- Required action -
Would you please restate all of the entries exactly, apart from the pictures?

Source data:
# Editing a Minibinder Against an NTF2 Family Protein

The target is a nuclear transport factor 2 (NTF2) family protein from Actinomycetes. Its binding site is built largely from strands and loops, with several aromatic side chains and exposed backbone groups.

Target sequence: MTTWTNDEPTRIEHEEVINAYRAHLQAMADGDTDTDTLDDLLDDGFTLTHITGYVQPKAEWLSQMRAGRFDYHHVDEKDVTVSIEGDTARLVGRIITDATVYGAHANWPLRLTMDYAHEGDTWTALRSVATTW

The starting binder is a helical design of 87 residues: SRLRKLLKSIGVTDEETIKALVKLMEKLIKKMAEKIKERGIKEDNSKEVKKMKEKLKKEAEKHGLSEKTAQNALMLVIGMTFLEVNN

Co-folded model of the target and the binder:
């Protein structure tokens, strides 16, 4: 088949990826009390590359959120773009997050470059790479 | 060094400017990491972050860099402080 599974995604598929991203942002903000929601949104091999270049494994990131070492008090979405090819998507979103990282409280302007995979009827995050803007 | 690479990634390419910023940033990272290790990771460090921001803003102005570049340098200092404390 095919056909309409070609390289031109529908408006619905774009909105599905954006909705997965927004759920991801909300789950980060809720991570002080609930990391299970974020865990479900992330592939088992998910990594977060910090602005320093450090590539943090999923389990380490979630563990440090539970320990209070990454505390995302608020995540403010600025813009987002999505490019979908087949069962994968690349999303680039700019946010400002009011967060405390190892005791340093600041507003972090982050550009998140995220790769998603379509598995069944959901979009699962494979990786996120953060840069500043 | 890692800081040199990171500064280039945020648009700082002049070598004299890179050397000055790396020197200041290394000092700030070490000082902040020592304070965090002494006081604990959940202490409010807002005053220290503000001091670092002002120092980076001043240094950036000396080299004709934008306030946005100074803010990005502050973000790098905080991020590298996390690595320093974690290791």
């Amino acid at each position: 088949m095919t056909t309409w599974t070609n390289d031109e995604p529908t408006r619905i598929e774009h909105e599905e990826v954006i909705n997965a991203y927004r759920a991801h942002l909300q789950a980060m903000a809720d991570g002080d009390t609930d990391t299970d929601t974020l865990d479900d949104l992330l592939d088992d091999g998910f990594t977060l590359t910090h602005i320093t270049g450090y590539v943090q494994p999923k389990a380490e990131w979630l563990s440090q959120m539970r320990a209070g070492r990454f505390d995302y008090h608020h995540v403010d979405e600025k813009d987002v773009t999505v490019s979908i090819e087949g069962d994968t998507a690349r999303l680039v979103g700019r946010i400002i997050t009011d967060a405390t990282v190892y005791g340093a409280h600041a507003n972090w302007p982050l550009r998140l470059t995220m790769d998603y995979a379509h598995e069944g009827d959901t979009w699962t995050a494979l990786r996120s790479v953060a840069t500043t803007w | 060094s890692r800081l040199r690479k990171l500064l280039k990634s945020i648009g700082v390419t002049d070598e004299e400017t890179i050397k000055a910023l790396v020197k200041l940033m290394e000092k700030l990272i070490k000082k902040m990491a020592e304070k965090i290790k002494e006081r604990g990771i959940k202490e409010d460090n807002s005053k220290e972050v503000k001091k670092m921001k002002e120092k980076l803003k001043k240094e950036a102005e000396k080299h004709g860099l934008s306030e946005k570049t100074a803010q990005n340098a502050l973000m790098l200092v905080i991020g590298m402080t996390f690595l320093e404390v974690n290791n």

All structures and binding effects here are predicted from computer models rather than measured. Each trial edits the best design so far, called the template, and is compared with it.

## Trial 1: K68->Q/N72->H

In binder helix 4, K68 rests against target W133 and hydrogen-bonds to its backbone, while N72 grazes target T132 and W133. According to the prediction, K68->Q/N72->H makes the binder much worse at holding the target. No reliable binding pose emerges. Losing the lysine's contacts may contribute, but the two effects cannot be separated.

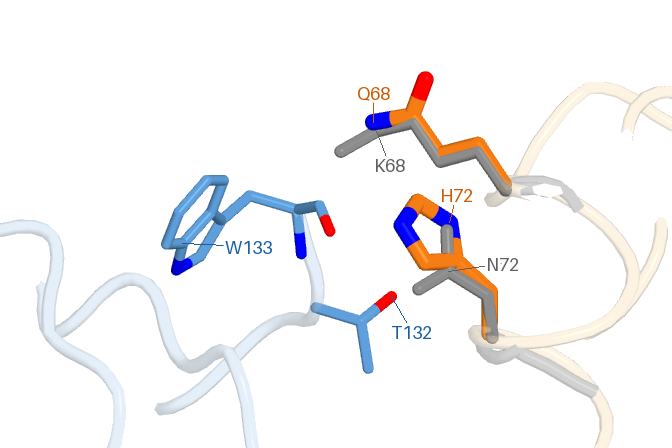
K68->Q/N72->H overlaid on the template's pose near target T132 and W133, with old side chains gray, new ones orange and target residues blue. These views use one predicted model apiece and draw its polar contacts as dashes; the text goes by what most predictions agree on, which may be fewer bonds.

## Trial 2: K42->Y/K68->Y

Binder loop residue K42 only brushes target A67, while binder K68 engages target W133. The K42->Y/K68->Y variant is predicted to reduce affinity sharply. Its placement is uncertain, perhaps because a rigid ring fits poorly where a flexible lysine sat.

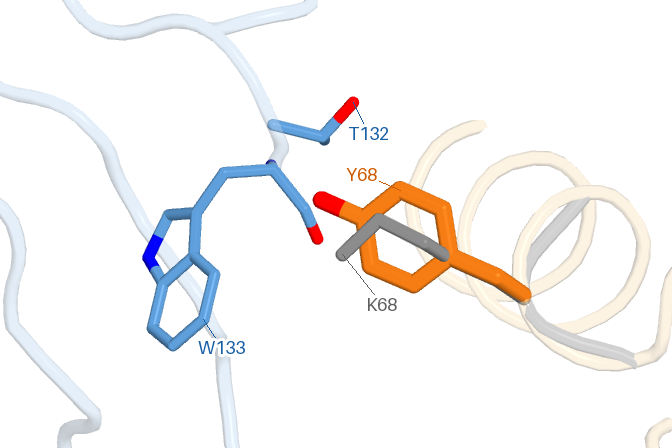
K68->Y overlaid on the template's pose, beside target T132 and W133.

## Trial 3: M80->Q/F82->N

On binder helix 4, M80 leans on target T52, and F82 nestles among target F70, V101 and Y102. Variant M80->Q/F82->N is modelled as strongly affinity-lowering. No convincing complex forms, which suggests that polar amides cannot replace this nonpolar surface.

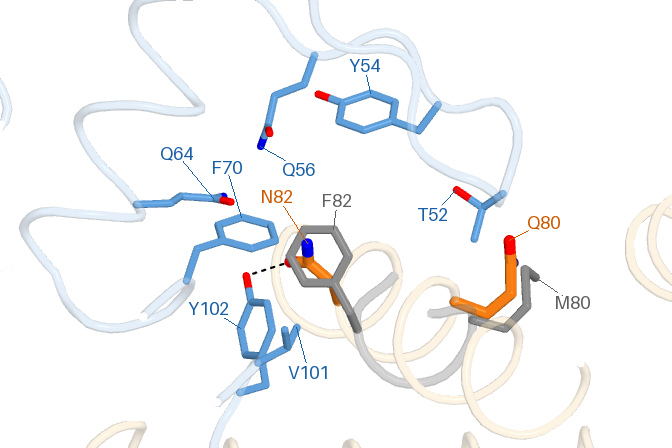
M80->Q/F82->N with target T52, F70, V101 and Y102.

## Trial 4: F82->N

- Answer for the task -
# Editing a Minibinder Against an NTF2 Family Protein

The target is a nuclear transport factor 2 (NTF2) family protein from Actinomycetes. Its binding site is built largely from strands and loops, with several aromatic side chains and exposed backbone groups.

Target sequence: MTTWTNDEPTRIEHEEVINAYRAHLQAMADGDTDTDTLDDLLDDGFTLTHITGYVQPKAEWLSQMRAGRFDYHHVDEKDVTVSIEGDTARLVGRIITDATVYGAHANWPLRLTMDYAHEGDTWTALRSVATTW

The starting binder is a helical design of 87 residues: SRLRKLLKSIGVTDEETIKALVKLMEKLIKKMAEKIKERGIKEDNSKEVKKMKEKLKKEAEKHGLSEKTAQNALMLVIGMTFLEVNN

Co-folded model of the target and the binder:
């Protein structure tokens, strides 16, 4: 088949990826009390590359959120773009997050470059790479 | 060094400017990491972050860099402080 599974995604598929991203942002903000929601949104091999270049494994990131070492008090979405090819998507979103990282409280302007995979009827995050803007 | 690479990634390419910023940033990272290790990771460090921001803003102005570049340098200092404390 095919056909309409070609390289031109529908408006619905774009909105599905954006909705997965927004759920991801909300789950980060809720991570002080609930990391299970974020865990479900992330592939088992998910990594977060910090602005320093450090590539943090999923389990380490979630563990440090539970320990209070990454505390995302608020995540403010600025813009987002999505490019979908087949069962994968690349999303680039700019946010400002009011967060405390190892005791340093600041507003972090982050550009998140995220790769998603379509598995069944959901979009699962494979990786996120953060840069500043 | 890692800081040199990171500064280039945020648009700082002049070598004299890179050397000055790396020197200041290394000092700030070490000082902040020592304070965090002494006081604990959940202490409010807002005053220290503000001091670092002002120092980076001043240094950036000396080299004709934008306030946005100074803010990005502050973000790098905080991020590298996390690595320093974690290791």
């Amino acid at each position: 088949m095919t056909t309409w599974t070609n390289d031109e995604p529908t408006r619905i598929e774009h909105e599905e990826v954006i909705n997965a991203y927004r759920a991801h942002l909300q789950a980060m903000a809720d991570g002080d009390t609930d990391t299970d929601t974020l865990d479900d949104l992330l592939d088992d091999g998910f990594t977060l590359t910090h602005i320093t270049g450090y590539v943090q494994p999923k389990a380490e990131w979630l563990s440090q959120m539970r320990a209070g070492r990454f505390d995302y008090h608020h995540v403010d979405e600025k813009d987002v773009t999505v490019s979908i090819e087949g069962d994968t998507a690349r999303l680039v979103g700019r946010i400002i997050t009011d967060a405390t990282v190892y005791g340093a409280h600041a507003n972090w302007p982050l550009r998140l470059t995220m790769d998603y995979a379509h598995e069944g009827d959901t979009w699962t995050a494979l990786r996120s790479v953060a840069t500043t803007w | 060094s890692r800081l040199r690479k990171l500064l280039k990634s945020i648009g700082v390419t002049d070598e004299e400017t890179i050397k000055a910023l790396v020197k200041l940033m290394e000092k700030l990272i070490k000082k902040m990491a020592e304070k965090i290790k002494e006081r604990g990771i959940k202490e409010d460090n807002s005053k220290e972050v503000k001091k670092m921001k002002e120092k980076l803003k001043k240094e950036a102005e000396k080299h004709g860099l934008s306030e946005k570049t100074a803010q990005n340098a502050l973000m790098l200092v905080i991020g590298m402080t996390f690595l320093e404390v974690n290791n």

All structures and binding effects here are predicted from computer models rather than measured. Each trial edits the best design so far, called the template, and is compared with it.

## Trial 1: K68->Q/N72->H

In binder helix 4, K68 rests against target W133 and hydrogen-bonds to its backbone, while N72 grazes target T132 and W133. According to the prediction, K68->Q/N72->H makes the binder much worse at holding the target. No reliable binding pose emerges. Losing the lysine's contacts may contribute, but the two effects cannot be separated.

K68->Q/N72->H overlaid on the template's pose near target T132 and W133, with old side chains gray, new ones orange and target residues blue. These views use one predicted model apiece and draw its polar contacts as dashes; the text goes by what most predictions agree on, which may be fewer bonds.

## Trial 2: K42->Y/K68->Y

Binder loop residue K42 only brushes target A67, while binder K68 engages target W133. The K42->Y/K68->Y variant is predicted to reduce affinity sharply. Its placement is uncertain, perhaps because a rigid ring fits poorly where a flexible lysine sat.

K68->Y overlaid on the template's pose, beside target T132 and W133.

## Trial 3: M80->Q/F82->N

On binder helix 4, M80 leans on target T52, and F82 nestles among target F70, V101 and Y102. Variant M80->Q/F82->N is modelled as strongly affinity-lowering. No convincing complex forms, which suggests that polar amides cannot replace this nonpolar surface.

M80->Q/F82->N with target T52, F70, V101 and Y102.

## Trial 4: F82->N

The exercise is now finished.